Vice-President Xi Jinping this week wrapped up a visit to South Africa, Angola and Botswana.
Xi, who is expected to succeed Hu Jintao as head of the ruling Communist Party in 2012, witnessed the signing of deals worth millions of dollars to build a power plant and solar panel factory and to increase South African exports to China.
Less visible during state visits but increasingly important is trade in sectors besides resources. Chinese consumer goods are making huge inroads in African markets, and more and more Chinese firms are exploring manufacturing deals.
"The key trend going forward here is that we're seeing hundreds of thousands, literally, of micro Chinese entrepreneurs, procuring from China and selling at the grassroots to African consumers," said Martyn Davies, chief executive of Frontier Advisory in Johannesburg.
"At the higher end, in more formalised retail... maybe three-quarters of their procurement, non-food, is from China," he said.
While China sees Africa as a prime source for the oil and minerals its hungry economy needs, the continent is also a promising market for everything from tiny hair decorations to automobiles churned out by China's fiercely competitive manufacturers.
"There are a lot of complementarities between the Chinese and African economies," said Xue Lan, dean of public policy at Tsinghua University in Beijing.
Better infrastructure in Africa can help move ore and oil out, and let more consumer goods in. Textiles already make up 16% of African purchases from China; footwear and clothing account for another 14%.

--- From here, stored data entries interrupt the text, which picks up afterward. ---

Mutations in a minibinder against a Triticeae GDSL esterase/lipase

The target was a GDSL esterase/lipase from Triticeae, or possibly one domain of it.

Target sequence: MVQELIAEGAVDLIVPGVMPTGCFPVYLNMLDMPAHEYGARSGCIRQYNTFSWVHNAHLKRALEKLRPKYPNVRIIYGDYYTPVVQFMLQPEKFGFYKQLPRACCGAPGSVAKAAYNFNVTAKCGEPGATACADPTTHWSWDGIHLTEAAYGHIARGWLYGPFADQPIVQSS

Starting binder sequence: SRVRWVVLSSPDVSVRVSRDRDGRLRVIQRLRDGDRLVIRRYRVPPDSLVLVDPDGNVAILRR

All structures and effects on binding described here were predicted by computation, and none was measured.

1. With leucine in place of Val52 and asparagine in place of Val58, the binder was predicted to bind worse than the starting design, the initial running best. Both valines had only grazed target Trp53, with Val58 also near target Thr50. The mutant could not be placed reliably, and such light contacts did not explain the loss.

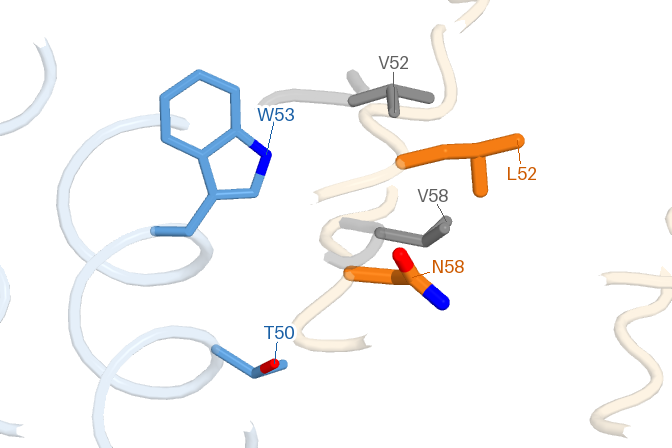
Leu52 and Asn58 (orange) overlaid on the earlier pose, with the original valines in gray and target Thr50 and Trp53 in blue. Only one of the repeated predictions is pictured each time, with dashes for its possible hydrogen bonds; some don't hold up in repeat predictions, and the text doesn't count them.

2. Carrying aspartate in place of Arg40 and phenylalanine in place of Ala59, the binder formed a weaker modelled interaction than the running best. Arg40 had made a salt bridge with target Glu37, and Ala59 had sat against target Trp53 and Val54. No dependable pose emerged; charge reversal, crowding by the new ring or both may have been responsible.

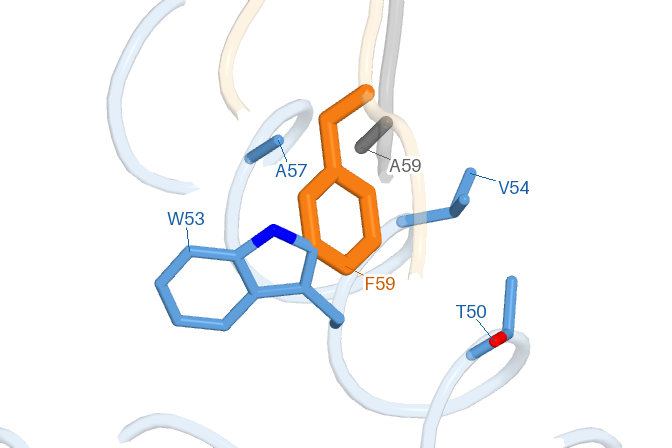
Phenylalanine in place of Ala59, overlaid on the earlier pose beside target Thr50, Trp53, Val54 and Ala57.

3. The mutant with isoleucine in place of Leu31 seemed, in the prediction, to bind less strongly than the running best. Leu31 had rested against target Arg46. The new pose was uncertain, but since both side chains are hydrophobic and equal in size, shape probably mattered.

Craig Bond, China head for Standard Bank, South Africa's biggest bank, said China's prime objective in Africa is obviously to obtain access to natural resources, but there is another longer-term objective.

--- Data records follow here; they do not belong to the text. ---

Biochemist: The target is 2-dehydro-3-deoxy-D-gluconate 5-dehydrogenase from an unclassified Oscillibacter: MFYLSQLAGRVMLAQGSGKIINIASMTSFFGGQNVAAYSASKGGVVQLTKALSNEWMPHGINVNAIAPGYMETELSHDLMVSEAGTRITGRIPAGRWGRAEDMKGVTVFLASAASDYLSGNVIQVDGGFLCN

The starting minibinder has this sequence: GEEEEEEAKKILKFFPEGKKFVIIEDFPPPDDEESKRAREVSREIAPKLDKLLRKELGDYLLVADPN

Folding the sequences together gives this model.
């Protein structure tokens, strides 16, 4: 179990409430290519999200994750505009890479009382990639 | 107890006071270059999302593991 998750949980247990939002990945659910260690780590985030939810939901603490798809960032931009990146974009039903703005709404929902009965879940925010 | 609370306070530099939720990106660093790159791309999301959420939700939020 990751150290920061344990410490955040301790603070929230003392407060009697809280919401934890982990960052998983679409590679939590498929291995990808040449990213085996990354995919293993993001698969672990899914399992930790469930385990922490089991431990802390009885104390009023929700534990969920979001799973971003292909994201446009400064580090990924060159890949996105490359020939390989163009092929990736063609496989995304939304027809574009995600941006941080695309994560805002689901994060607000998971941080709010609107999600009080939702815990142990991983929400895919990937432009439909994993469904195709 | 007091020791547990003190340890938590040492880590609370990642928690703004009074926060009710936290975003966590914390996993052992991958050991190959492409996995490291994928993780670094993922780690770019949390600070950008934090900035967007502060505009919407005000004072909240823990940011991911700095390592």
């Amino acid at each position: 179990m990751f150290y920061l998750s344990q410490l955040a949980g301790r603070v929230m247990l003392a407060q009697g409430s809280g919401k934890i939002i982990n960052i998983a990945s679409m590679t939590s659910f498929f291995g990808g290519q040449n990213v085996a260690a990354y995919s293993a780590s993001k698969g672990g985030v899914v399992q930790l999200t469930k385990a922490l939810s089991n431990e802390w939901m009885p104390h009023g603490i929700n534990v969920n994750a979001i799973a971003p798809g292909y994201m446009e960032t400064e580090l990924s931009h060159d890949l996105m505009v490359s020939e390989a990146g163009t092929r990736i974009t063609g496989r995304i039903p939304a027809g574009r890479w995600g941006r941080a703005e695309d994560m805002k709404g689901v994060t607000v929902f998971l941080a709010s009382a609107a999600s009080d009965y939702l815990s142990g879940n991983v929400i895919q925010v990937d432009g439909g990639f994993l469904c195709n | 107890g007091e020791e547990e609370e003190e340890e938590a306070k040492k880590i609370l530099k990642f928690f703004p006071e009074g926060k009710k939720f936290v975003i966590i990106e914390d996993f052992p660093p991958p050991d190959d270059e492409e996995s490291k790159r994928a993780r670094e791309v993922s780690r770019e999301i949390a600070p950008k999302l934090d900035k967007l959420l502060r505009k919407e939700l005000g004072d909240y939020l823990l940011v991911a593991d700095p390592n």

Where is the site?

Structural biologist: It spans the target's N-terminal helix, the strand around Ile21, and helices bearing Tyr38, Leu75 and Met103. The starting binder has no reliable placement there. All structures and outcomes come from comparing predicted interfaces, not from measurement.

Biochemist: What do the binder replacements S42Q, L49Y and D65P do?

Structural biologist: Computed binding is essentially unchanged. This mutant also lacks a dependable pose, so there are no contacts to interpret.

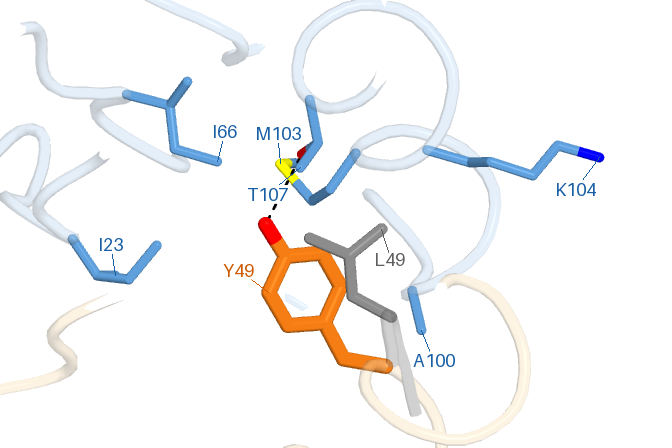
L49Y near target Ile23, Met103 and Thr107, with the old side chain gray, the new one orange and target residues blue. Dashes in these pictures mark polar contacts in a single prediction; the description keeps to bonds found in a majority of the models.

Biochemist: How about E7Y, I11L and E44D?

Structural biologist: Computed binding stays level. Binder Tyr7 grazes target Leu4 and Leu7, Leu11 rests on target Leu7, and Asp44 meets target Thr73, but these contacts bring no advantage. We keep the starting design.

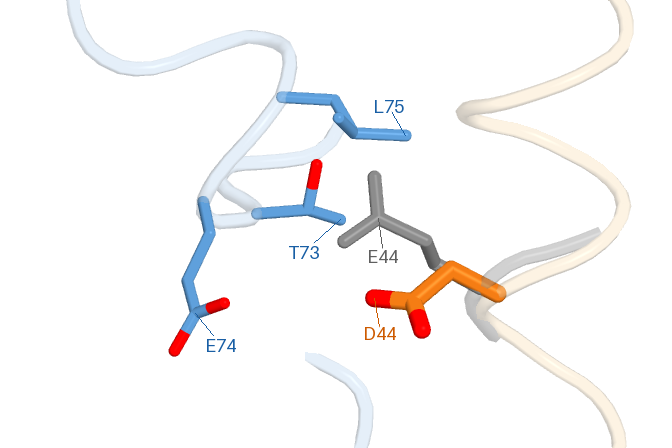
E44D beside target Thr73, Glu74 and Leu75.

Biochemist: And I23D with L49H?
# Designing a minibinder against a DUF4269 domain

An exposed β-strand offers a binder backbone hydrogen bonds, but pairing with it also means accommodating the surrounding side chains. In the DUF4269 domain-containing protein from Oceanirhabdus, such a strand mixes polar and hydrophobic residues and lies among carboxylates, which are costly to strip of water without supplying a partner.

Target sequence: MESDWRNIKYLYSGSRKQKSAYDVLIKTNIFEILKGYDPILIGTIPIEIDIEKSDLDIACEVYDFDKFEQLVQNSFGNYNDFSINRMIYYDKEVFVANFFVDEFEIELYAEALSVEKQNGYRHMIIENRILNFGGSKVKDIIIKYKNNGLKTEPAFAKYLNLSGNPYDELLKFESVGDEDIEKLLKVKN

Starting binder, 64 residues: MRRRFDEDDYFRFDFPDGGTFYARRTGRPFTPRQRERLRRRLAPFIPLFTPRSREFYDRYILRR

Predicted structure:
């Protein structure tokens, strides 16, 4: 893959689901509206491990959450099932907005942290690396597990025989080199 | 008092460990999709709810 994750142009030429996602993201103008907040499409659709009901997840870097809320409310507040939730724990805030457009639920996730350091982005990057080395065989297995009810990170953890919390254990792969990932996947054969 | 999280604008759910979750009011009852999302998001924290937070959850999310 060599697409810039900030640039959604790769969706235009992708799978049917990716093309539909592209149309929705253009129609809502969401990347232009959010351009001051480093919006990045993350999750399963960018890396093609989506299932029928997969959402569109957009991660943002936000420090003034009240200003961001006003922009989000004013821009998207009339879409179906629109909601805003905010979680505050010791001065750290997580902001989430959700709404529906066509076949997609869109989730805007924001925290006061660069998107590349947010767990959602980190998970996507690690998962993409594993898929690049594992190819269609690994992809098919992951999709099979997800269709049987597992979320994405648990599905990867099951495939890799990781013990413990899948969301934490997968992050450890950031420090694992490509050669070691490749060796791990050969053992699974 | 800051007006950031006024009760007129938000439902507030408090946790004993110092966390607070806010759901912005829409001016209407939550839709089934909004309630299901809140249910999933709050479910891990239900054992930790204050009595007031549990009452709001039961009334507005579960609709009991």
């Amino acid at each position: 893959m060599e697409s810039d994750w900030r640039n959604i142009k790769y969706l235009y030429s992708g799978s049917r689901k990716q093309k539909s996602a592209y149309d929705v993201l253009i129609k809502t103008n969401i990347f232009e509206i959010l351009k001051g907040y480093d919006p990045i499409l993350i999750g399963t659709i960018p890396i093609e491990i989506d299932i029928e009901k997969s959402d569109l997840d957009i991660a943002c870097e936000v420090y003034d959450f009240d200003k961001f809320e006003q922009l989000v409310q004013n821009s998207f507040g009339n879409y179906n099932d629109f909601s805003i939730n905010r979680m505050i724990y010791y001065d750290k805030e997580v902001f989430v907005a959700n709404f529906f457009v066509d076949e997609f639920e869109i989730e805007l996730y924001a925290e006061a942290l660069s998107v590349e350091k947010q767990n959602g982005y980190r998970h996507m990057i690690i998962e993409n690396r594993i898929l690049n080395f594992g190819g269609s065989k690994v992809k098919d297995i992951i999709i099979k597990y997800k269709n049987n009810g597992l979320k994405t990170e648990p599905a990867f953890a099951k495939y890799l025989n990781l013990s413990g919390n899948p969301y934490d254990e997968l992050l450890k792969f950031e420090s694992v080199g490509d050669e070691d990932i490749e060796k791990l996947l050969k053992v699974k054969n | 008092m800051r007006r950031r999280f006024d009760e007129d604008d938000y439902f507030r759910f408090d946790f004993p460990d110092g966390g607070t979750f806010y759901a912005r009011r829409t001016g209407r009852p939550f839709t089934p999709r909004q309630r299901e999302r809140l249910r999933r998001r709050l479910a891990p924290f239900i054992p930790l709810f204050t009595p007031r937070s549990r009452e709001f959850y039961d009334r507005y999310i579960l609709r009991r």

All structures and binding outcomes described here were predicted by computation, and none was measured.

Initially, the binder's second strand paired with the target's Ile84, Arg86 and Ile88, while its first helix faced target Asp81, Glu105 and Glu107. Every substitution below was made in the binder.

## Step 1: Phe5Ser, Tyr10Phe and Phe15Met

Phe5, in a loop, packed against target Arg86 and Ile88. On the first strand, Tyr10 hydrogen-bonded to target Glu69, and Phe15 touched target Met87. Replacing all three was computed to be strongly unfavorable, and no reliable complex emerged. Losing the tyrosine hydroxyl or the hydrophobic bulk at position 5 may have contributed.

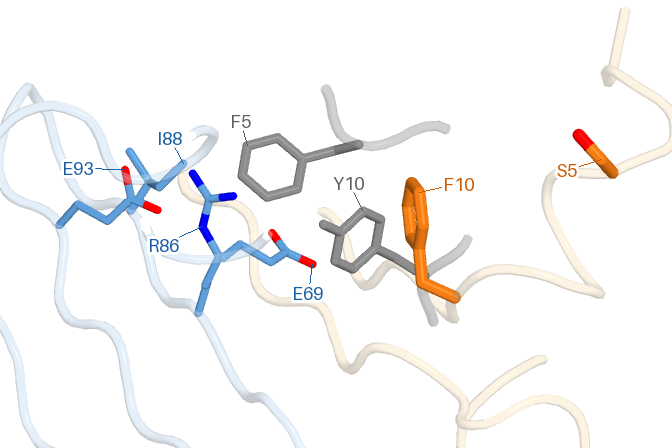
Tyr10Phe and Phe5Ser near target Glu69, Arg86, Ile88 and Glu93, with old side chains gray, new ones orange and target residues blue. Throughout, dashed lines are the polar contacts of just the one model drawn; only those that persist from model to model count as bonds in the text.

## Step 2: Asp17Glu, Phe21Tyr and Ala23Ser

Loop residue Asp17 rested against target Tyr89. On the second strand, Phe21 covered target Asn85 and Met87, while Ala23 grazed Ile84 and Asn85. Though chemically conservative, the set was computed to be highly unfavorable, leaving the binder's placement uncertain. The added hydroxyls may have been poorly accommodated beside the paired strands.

"The second one is looking at the long game of those markets becoming consumer markets for Chinese goods," Bond said.
Growth ties
China has traditionally encouraged its state-owned companies tendering for African contracts to team up with one of its policy banks, such as ExIm Bank, whose remit is to support government goals.

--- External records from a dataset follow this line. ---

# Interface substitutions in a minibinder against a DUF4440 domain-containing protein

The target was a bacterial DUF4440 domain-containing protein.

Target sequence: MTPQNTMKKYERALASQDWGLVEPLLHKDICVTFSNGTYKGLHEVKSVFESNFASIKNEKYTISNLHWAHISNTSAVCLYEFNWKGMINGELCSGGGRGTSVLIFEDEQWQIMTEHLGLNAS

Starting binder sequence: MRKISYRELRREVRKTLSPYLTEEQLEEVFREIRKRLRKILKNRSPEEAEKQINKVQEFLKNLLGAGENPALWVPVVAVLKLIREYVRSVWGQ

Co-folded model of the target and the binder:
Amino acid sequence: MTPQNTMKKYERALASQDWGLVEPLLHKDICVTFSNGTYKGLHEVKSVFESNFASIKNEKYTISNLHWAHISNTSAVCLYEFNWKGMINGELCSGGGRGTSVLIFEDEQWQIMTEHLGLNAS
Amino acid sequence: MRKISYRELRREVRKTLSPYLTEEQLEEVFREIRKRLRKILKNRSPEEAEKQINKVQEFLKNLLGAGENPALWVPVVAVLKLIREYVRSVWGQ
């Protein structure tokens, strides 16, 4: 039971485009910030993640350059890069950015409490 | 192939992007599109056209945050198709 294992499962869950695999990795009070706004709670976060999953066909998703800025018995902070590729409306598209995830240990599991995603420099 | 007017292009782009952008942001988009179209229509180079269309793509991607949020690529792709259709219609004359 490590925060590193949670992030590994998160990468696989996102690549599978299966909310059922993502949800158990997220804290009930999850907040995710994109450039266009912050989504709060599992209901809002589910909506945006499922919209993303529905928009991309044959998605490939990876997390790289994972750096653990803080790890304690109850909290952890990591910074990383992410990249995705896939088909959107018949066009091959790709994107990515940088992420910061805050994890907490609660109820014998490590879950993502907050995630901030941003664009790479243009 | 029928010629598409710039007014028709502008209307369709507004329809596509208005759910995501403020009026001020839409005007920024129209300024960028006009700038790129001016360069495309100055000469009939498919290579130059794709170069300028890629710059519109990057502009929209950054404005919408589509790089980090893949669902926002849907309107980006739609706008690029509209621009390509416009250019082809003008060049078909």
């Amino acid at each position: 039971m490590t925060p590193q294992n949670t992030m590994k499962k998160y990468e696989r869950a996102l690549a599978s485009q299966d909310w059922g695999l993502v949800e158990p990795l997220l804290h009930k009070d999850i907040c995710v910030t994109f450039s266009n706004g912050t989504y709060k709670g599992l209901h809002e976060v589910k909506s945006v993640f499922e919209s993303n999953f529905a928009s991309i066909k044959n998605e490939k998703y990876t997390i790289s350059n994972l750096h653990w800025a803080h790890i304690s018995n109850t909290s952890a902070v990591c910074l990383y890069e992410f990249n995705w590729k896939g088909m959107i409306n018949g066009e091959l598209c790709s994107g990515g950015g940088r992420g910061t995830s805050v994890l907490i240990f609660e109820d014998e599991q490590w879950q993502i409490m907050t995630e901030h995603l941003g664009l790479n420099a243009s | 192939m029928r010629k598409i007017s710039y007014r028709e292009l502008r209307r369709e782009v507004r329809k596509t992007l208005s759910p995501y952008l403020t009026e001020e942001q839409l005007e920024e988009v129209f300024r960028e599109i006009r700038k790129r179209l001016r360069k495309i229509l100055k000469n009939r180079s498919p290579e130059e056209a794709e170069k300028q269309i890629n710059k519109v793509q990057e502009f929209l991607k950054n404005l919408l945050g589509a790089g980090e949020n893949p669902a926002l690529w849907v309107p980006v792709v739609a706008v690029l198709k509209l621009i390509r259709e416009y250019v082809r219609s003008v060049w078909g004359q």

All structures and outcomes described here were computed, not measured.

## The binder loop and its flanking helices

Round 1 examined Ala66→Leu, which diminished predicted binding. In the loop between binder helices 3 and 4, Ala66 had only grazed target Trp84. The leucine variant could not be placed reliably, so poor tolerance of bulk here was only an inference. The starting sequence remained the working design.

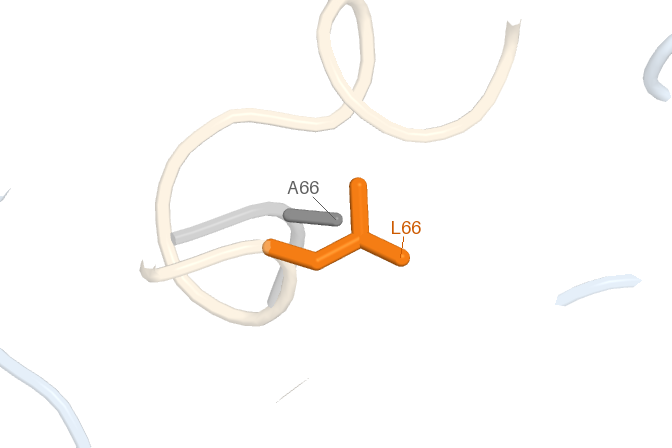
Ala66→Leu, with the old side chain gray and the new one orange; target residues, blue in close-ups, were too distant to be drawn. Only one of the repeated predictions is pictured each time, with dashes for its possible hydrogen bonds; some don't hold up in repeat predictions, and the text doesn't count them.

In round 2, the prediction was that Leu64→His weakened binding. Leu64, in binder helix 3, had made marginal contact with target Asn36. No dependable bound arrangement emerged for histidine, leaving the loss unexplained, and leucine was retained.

But as China's engagement with Africa deepens, the financing needs could be a stretch even for deep-pocketed policy lenders: the World Bank has identified a $31bn shortfall in the continent's infrastructure funding requirements.
Industrial and Commercial Bank of China, the world's largest bank, is one of the banks Beijing is coaxing to broaden its footprint in Africa. It owns 20% of Standard.
As living standards rise, other opportunities beckon. Africa in 2008 had about 80 million households with income above $5 000 a year - roughly the population of China's four largest cities.
By 2020, that number could grow to about 130 million.
"There's a lot to be said: the telecoms sector is booming, infrastructure is booming, services are booming," said Ngozi Okonjo-Iweala, the World Bank's managing director.
With a population of 800 million and growing, sub-Saharan Africa will soon approach the size of China or India, two members of the Bric grouping. The others are Brazil and Russia.
"We're talking about Africa now as another Bric," Okonjo-Iweala said. "So this is a vast market for all kinds of goods, both consumer goods as well as industrial goods."